*** Source information ***

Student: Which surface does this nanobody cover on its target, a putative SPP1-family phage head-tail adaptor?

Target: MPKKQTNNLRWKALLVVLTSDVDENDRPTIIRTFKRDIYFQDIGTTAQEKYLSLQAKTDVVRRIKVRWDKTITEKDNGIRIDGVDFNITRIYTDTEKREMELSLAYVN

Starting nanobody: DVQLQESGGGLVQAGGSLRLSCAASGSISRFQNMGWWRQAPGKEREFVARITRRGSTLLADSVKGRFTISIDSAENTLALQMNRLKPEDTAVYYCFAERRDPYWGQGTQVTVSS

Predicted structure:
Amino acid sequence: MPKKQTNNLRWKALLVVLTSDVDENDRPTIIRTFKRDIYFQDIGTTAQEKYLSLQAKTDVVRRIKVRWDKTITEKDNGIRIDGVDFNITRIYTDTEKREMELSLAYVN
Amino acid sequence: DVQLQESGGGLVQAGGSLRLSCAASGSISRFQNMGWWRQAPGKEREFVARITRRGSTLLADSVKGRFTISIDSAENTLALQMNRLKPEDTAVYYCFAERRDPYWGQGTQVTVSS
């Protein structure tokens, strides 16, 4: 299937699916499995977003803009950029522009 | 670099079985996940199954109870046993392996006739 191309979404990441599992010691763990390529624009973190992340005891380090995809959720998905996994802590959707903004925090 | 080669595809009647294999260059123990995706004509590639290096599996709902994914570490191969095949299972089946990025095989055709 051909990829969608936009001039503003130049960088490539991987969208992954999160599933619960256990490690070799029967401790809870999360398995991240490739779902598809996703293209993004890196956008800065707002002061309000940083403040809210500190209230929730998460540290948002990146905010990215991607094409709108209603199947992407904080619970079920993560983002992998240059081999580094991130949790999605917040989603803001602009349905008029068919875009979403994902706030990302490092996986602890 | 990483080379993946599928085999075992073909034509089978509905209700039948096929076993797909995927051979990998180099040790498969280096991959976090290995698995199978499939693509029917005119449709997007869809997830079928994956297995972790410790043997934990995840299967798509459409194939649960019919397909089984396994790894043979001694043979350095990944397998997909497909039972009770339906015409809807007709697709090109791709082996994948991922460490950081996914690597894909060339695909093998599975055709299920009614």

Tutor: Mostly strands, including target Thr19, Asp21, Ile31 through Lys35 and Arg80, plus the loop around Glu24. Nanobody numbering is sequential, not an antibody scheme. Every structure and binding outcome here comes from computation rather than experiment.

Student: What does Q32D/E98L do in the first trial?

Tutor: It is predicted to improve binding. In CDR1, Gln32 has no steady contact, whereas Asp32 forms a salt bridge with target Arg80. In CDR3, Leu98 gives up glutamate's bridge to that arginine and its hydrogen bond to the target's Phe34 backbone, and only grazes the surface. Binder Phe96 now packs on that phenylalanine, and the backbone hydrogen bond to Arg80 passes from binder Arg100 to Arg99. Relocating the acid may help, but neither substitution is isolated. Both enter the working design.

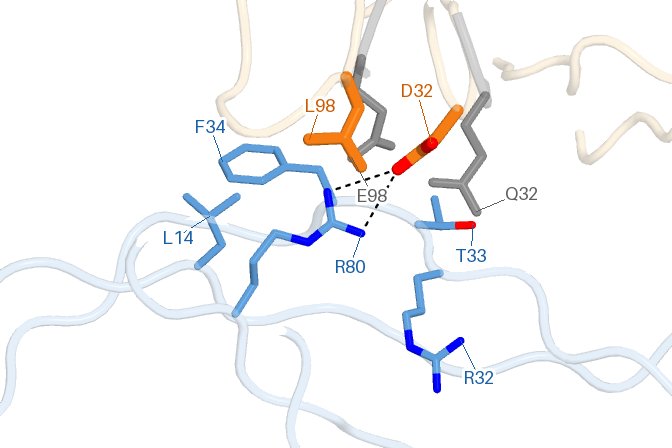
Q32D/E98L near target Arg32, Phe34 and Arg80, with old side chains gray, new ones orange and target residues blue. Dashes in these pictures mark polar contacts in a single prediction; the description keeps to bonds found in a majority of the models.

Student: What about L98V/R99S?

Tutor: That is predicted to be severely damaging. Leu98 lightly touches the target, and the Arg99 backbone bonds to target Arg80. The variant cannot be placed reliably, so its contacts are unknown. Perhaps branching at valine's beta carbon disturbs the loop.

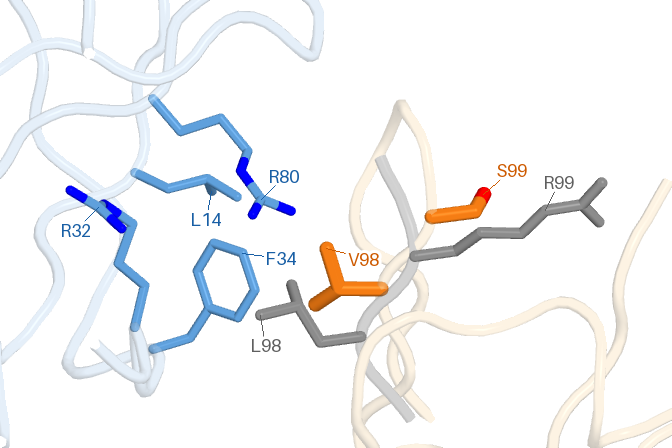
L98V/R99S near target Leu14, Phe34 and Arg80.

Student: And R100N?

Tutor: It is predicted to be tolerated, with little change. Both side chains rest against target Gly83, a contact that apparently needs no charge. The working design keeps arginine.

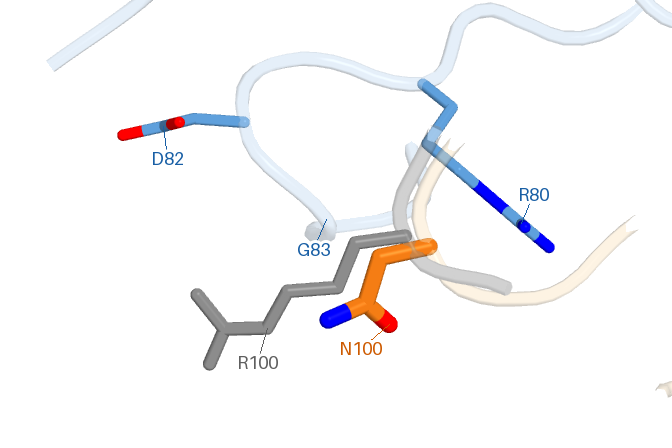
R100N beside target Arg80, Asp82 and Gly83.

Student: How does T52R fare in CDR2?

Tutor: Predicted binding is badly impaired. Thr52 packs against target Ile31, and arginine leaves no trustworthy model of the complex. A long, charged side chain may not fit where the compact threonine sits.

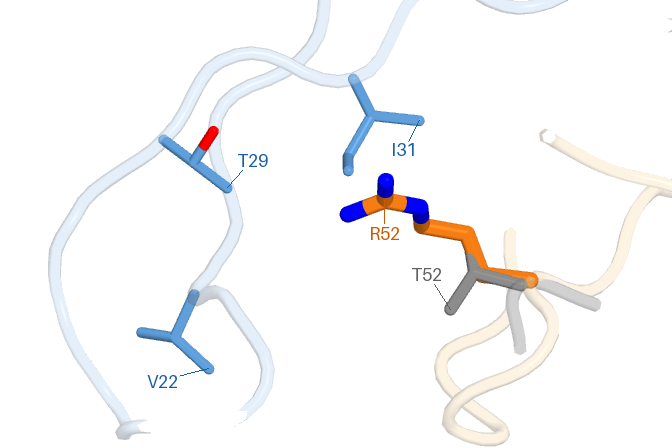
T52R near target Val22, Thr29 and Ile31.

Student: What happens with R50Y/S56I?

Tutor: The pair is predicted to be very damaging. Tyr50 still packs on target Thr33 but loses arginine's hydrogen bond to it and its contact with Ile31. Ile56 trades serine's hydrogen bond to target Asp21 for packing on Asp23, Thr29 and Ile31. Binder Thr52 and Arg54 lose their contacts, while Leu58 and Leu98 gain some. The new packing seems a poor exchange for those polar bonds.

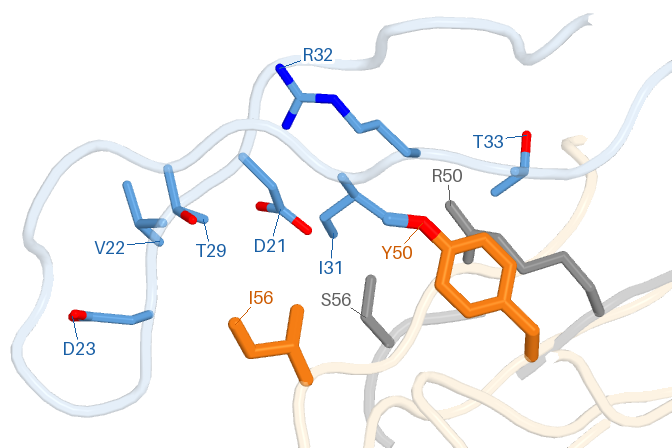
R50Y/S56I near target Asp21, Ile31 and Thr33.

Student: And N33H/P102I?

***

Please print all the entries exactly as written, but drop the pictures.

* Solved problem
Student: Which surface does this nanobody cover on its target, a putative SPP1-family phage head-tail adaptor?

Target: MPKKQTNNLRWKALLVVLTSDVDENDRPTIIRTFKRDIYFQDIGTTAQEKYLSLQAKTDVVRRIKVRWDKTITEKDNGIRIDGVDFNITRIYTDTEKREMELSLAYVN

Starting nanobody: DVQLQESGGGLVQAGGSLRLSCAASGSISRFQNMGWWRQAPGKEREFVARITRRGSTLLADSVKGRFTISIDSAENTLALQMNRLKPEDTAVYYCFAERRDPYWGQGTQVTVSS

Predicted structure:
Amino acid sequence: MPKKQTNNLRWKALLVVLTSDVDENDRPTIIRTFKRDIYFQDIGTTAQEKYLSLQAKTDVVRRIKVRWDKTITEKDNGIRIDGVDFNITRIYTDTEKREMELSLAYVN
Amino acid sequence: DVQLQESGGGLVQAGGSLRLSCAASGSISRFQNMGWWRQAPGKEREFVARITRRGSTLLADSVKGRFTISIDSAENTLALQMNRLKPEDTAVYYCFAERRDPYWGQGTQVTVSS
């Protein structure tokens, strides 16, 4: 299937699916499995977003803009950029522009 | 670099079985996940199954109870046993392996006739 191309979404990441599992010691763990390529624009973190992340005891380090995809959720998905996994802590959707903004925090 | 080669595809009647294999260059123990995706004509590639290096599996709902994914570490191969095949299972089946990025095989055709 051909990829969608936009001039503003130049960088490539991987969208992954999160599933619960256990490690070799029967401790809870999360398995991240490739779902598809996703293209993004890196956008800065707002002061309000940083403040809210500190209230929730998460540290948002990146905010990215991607094409709108209603199947992407904080619970079920993560983002992998240059081999580094991130949790999605917040989603803001602009349905008029068919875009979403994902706030990302490092996986602890 | 990483080379993946599928085999075992073909034509089978509905209700039948096929076993797909995927051979990998180099040790498969280096991959976090290995698995199978499939693509029917005119449709997007869809997830079928994956297995972790410790043997934990995840299967798509459409194939649960019919397909089984396994790894043979001694043979350095990944397998997909497909039972009770339906015409809807007709697709090109791709082996994948991922460490950081996914690597894909060339695909093998599975055709299920009614």

Tutor: Mostly strands, including target Thr19, Asp21, Ile31 through Lys35 and Arg80, plus the loop around Glu24. Nanobody numbering is sequential, not an antibody scheme. Every structure and binding outcome here comes from computation rather than experiment.

Student: What does Q32D/E98L do in the first trial?

Tutor: It is predicted to improve binding. In CDR1, Gln32 has no steady contact, whereas Asp32 forms a salt bridge with target Arg80. In CDR3, Leu98 gives up glutamate's bridge to that arginine and its hydrogen bond to the target's Phe34 backbone, and only grazes the surface. Binder Phe96 now packs on that phenylalanine, and the backbone hydrogen bond to Arg80 passes from binder Arg100 to Arg99. Relocating the acid may help, but neither substitution is isolated. Both enter the working design.

Q32D/E98L near target Arg32, Phe34 and Arg80, with old side chains gray, new ones orange and target residues blue. Dashes in these pictures mark polar contacts in a single prediction; the description keeps to bonds found in a majority of the models.

Student: What about L98V/R99S?

Tutor: That is predicted to be severely damaging. Leu98 lightly touches the target, and the Arg99 backbone bonds to target Arg80. The variant cannot be placed reliably, so its contacts are unknown. Perhaps branching at valine's beta carbon disturbs the loop.

L98V/R99S near target Leu14, Phe34 and Arg80.

Student: And R100N?

Tutor: It is predicted to be tolerated, with little change. Both side chains rest against target Gly83, a contact that apparently needs no charge. The working design keeps arginine.

R100N beside target Arg80, Asp82 and Gly83.

Student: How does T52R fare in CDR2?

Tutor: Predicted binding is badly impaired. Thr52 packs against target Ile31, and arginine leaves no trustworthy model of the complex. A long, charged side chain may not fit where the compact threonine sits.

T52R near target Val22, Thr29 and Ile31.

Student: What happens with R50Y/S56I?

Tutor: The pair is predicted to be very damaging. Tyr50 still packs on target Thr33 but loses arginine's hydrogen bond to it and its contact with Ile31. Ile56 trades serine's hydrogen bond to target Asp21 for packing on Asp23, Thr29 and Ile31. Binder Thr52 and Arg54 lose their contacts, while Leu58 and Leu98 gain some. The new packing seems a poor exchange for those polar bonds.

R50Y/S56I near target Asp21, Ile31 and Thr33.

Student: And N33H/P102I?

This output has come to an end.